Which of the following antidepressants manipulates the most serotonin receptors at once?
vilazodone
selegiline
quetiapine
vortioxetine
The correct answer? Vortioxetine. 

This is a clever way to prime the pump, to get the audience thinking about the promoted drug.

Next, we get a slide purporting to give an overview of the history of antidepressant drug development.


The big red bubble labeled MMD refers to "multimodal drug", ie., vortioxetine. That's the latest one. The implication is that it's the most technically advanced. 

Later in the program, there are a few slides highlighting "new antidepressants." Only one antidepressant gets prominently featured on two slides:


The more crucial question is not "how many ways can one drug manipulate 5-HT" (even the manufacturer states the "clinical relevance" of the drug's many serotonin actions is "unknown") but rather "how many ways can one communication company manipulate doctors's prescribing practices?"

To make their point crystal clear, one of the experts in the video glowingly endorses Brintellix, saying that its multimodal mechanism is like packing a bunch of great medicines into one:

"Vortioxetine is a great example of this multimodal thing we were talking about. It is a serotonin reuptake inhibitor, but it also is a very strong agonist at 5-HT1A, which we said you want to have an agonist there. It also is a powerful antagonist at 5-HT3 which and a powerful antagonist at 5-HT7. On paper, here is a drug that has some of these qualities we have been talking about that could make it possibly a multimodal agent almost like a built in augmentation strategy in 1 pill, which certainly would be, just practically, a little easier for patients than having to take more than 1 medicine, which we often have to do.[3-6]"
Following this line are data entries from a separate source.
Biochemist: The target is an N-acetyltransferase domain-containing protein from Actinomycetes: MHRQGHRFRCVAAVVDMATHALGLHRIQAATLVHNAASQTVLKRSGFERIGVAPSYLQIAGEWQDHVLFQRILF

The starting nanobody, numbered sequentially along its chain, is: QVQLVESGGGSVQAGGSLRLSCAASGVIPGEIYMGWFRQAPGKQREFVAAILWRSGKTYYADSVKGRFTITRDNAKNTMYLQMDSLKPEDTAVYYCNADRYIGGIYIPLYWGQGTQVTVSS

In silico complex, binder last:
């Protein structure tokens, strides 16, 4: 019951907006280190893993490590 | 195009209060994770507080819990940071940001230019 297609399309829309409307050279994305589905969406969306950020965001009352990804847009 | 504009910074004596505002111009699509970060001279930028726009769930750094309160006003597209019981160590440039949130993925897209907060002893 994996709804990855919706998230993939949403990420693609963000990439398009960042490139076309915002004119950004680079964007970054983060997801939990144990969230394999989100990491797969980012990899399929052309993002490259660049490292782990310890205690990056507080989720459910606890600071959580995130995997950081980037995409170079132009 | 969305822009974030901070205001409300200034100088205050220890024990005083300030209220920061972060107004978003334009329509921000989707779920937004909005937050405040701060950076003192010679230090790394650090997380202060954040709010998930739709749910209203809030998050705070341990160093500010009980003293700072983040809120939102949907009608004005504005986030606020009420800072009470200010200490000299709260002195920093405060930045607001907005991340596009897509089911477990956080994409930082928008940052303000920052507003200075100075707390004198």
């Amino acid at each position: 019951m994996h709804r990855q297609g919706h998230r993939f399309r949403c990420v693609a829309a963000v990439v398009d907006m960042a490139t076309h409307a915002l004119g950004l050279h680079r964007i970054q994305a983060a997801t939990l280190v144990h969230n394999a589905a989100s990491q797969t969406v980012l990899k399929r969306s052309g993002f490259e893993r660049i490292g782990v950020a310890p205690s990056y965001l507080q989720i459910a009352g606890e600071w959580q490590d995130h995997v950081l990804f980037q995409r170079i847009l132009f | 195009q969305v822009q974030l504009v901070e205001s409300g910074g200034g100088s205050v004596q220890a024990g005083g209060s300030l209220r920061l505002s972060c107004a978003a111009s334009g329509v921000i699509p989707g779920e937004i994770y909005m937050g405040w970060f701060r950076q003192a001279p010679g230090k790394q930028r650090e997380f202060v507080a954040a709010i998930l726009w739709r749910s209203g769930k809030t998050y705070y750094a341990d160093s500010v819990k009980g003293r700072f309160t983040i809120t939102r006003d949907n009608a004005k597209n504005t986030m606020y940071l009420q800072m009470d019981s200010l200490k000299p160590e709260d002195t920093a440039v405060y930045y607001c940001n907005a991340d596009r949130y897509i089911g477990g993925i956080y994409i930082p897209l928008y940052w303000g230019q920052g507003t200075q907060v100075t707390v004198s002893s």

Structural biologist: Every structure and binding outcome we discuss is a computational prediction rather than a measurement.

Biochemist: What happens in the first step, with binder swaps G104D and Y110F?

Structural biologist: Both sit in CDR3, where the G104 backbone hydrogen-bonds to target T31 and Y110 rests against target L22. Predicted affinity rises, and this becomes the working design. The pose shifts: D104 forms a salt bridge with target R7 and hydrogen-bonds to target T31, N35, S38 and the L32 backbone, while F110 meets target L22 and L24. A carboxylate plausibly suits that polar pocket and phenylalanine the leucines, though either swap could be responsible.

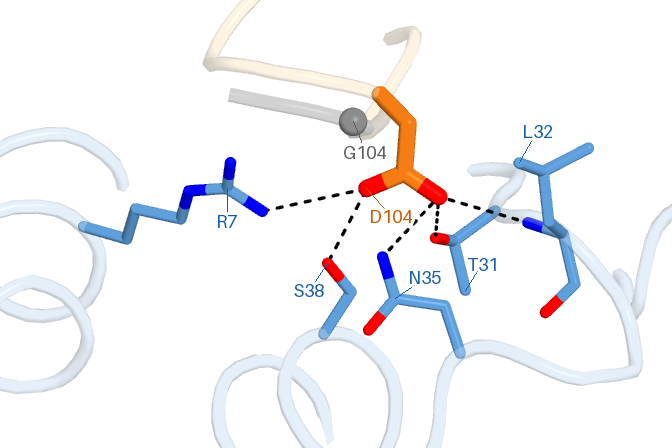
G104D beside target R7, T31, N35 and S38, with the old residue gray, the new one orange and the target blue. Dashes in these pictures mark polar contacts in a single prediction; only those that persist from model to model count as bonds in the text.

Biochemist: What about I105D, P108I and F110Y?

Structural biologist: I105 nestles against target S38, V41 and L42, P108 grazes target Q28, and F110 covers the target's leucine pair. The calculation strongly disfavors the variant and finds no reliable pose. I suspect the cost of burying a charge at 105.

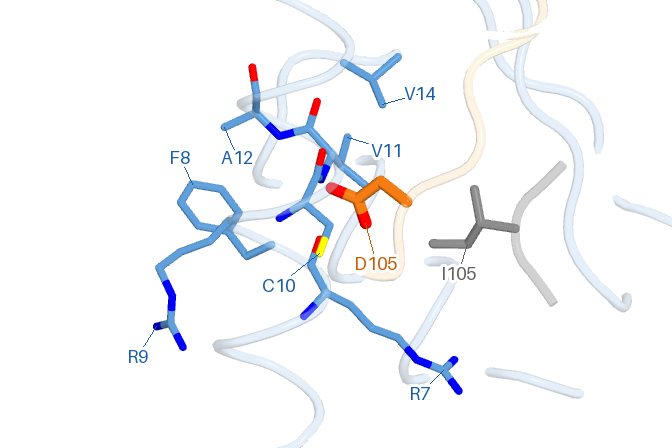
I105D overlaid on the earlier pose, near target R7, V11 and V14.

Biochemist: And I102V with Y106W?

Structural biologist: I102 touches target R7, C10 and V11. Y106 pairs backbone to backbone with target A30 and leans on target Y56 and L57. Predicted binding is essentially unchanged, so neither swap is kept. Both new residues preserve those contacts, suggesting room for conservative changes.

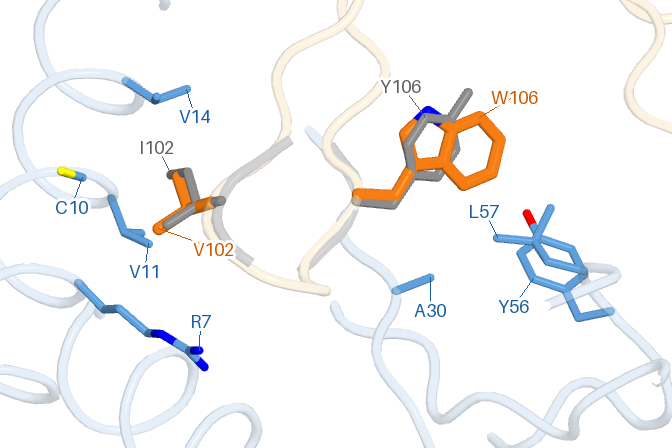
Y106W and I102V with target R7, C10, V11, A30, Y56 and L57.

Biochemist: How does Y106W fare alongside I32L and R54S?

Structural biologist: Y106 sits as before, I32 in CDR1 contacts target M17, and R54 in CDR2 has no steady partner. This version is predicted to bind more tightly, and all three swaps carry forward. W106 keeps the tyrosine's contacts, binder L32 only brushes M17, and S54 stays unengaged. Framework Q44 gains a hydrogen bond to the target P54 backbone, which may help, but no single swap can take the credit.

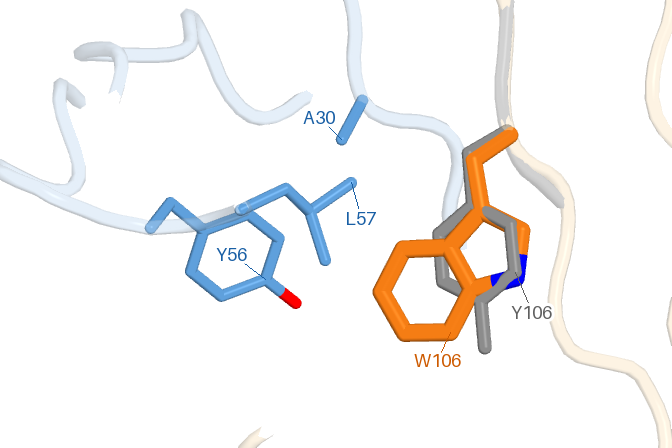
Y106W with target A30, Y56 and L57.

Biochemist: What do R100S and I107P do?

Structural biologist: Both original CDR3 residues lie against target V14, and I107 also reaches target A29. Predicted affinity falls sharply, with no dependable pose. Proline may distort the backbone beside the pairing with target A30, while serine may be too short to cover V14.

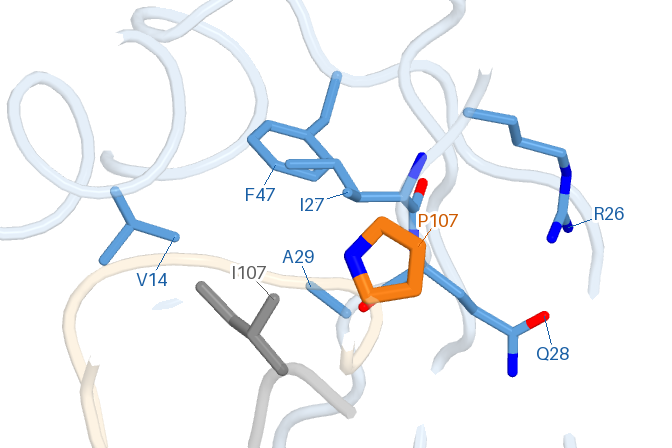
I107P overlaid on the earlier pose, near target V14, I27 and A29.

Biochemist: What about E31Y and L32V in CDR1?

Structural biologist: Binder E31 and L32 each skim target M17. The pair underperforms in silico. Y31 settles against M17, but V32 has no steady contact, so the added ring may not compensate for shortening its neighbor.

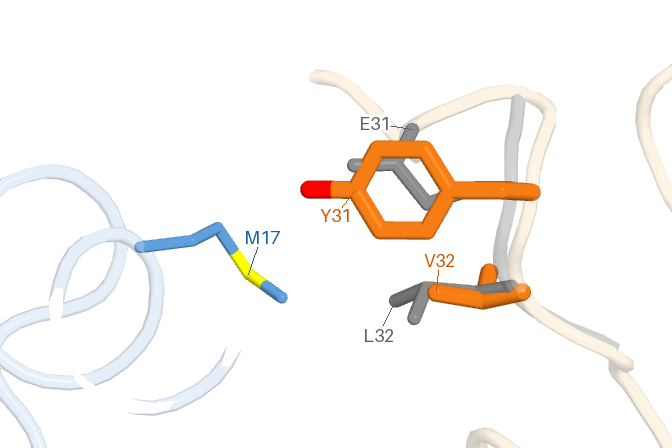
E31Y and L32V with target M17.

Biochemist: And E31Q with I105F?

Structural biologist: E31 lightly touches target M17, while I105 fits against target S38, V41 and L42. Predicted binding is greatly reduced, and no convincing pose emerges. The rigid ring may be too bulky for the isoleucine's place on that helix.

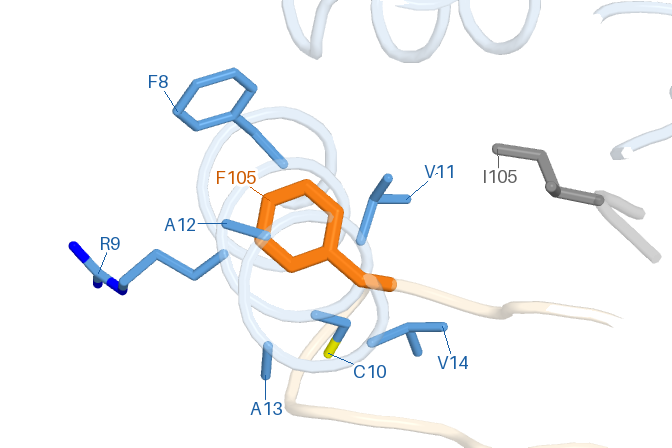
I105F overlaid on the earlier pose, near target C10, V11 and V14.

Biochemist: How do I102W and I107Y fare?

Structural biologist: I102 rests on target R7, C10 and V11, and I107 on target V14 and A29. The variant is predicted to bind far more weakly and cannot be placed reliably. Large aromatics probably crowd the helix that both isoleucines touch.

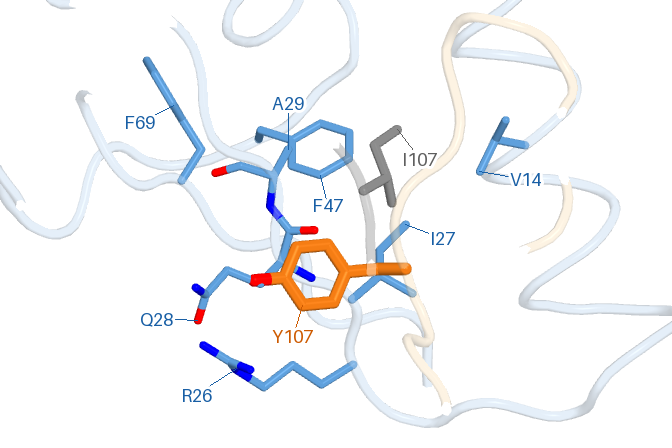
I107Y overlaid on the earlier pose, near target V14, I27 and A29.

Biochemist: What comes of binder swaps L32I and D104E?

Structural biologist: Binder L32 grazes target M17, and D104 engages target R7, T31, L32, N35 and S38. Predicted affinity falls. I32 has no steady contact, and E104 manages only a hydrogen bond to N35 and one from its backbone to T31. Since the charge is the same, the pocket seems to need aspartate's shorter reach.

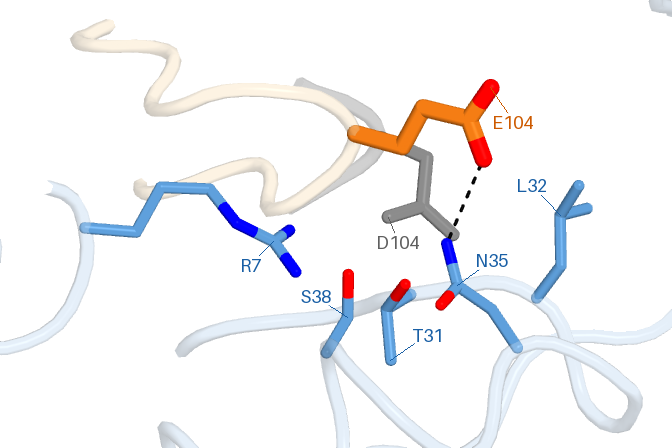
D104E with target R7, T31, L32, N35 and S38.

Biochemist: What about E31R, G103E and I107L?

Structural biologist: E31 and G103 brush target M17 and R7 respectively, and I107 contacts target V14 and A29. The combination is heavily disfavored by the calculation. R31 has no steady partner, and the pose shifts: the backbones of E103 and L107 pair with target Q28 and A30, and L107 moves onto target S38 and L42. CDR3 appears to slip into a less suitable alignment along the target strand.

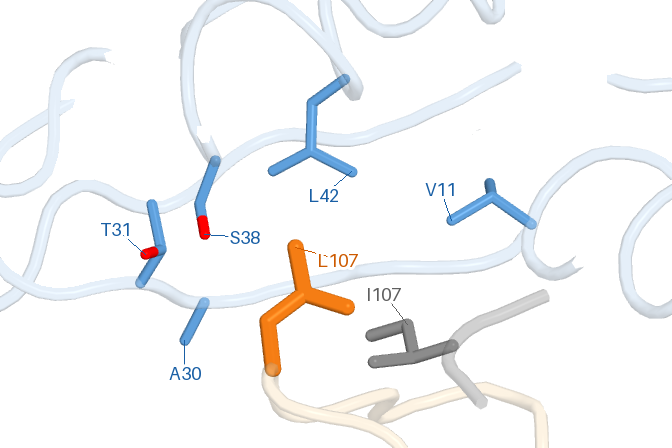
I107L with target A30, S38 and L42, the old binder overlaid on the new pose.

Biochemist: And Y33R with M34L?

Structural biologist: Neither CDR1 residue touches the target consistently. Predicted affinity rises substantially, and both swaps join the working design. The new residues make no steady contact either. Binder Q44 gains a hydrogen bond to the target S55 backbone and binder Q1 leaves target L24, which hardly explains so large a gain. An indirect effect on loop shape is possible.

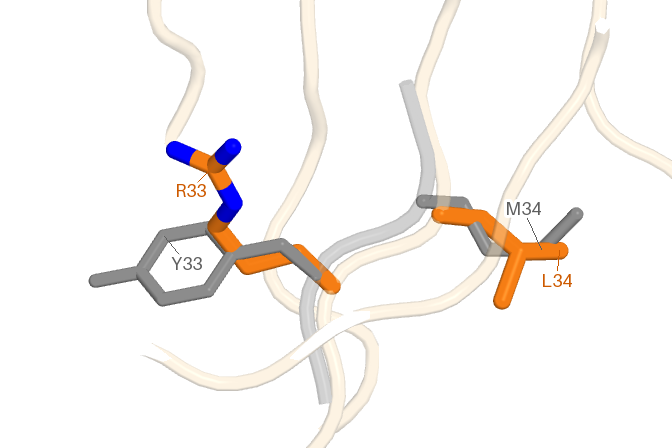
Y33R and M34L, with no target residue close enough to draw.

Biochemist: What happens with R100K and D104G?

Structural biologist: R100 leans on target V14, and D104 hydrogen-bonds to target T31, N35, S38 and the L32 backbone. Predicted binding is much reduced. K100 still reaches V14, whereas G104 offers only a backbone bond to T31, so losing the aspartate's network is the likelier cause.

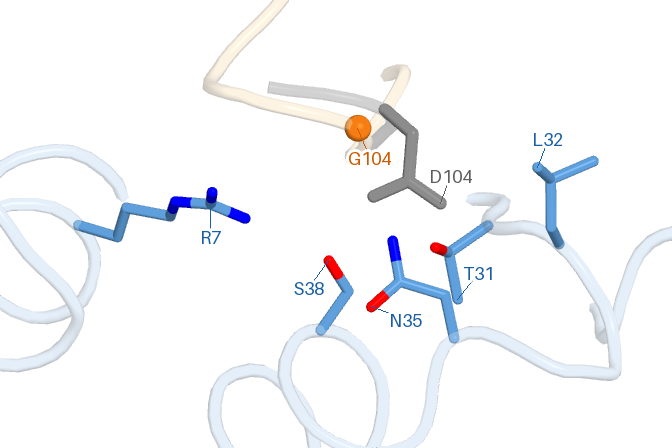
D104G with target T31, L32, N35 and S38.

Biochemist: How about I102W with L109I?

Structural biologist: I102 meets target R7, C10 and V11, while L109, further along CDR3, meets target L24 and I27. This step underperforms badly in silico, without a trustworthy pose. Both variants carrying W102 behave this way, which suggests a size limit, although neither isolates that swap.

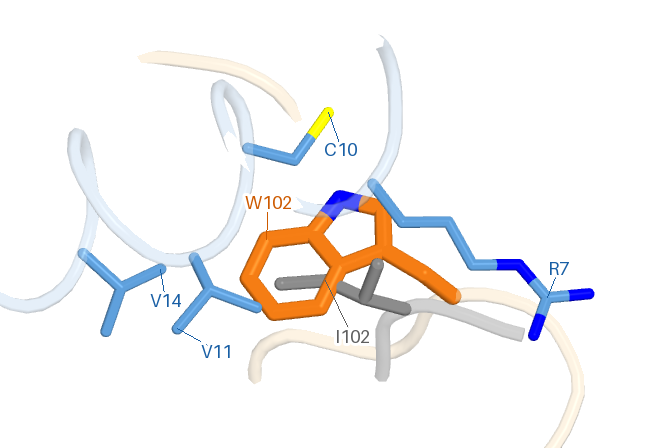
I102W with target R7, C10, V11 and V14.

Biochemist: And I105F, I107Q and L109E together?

A bit later, he goes even further, implying that Brintellix uniquely targets three common symptoms of depression:

"Again, right now, the data clearly show the 3 most common residual symptoms, even with people who have a response to an antidepressant are insomnia, cognitive impairment, and fatigue. I think those are things that are not well addressed by an SSRI alone. Thinking more sophisticated, multimodal actions whether it is 1 pill that has that built in augmentation. I think that is where the field is going."
Summing up Medscape
Since the last time I reviewed a psychiatric website, I assigned a letter grade, I'll give Medscape one as well: a B-. 
Why? It gets an A for delivering bite-sized psychiatric news clips on its non-CME page, an A- for providing free but dry drug and disorders info, and an F for failing to comply with Standard 5 of ACCME's Standards for Commercial Support in its CME courses. Among other things, Standard 5 forbids a CME program from promoting a "specific proprietatry business interest of a commercial interest", and it requires that presentations "must give a balanced view of therapeutic options." 
I'm surprised that Medscape is still resorting to these shenanigans, but I guess that's what butters their bread.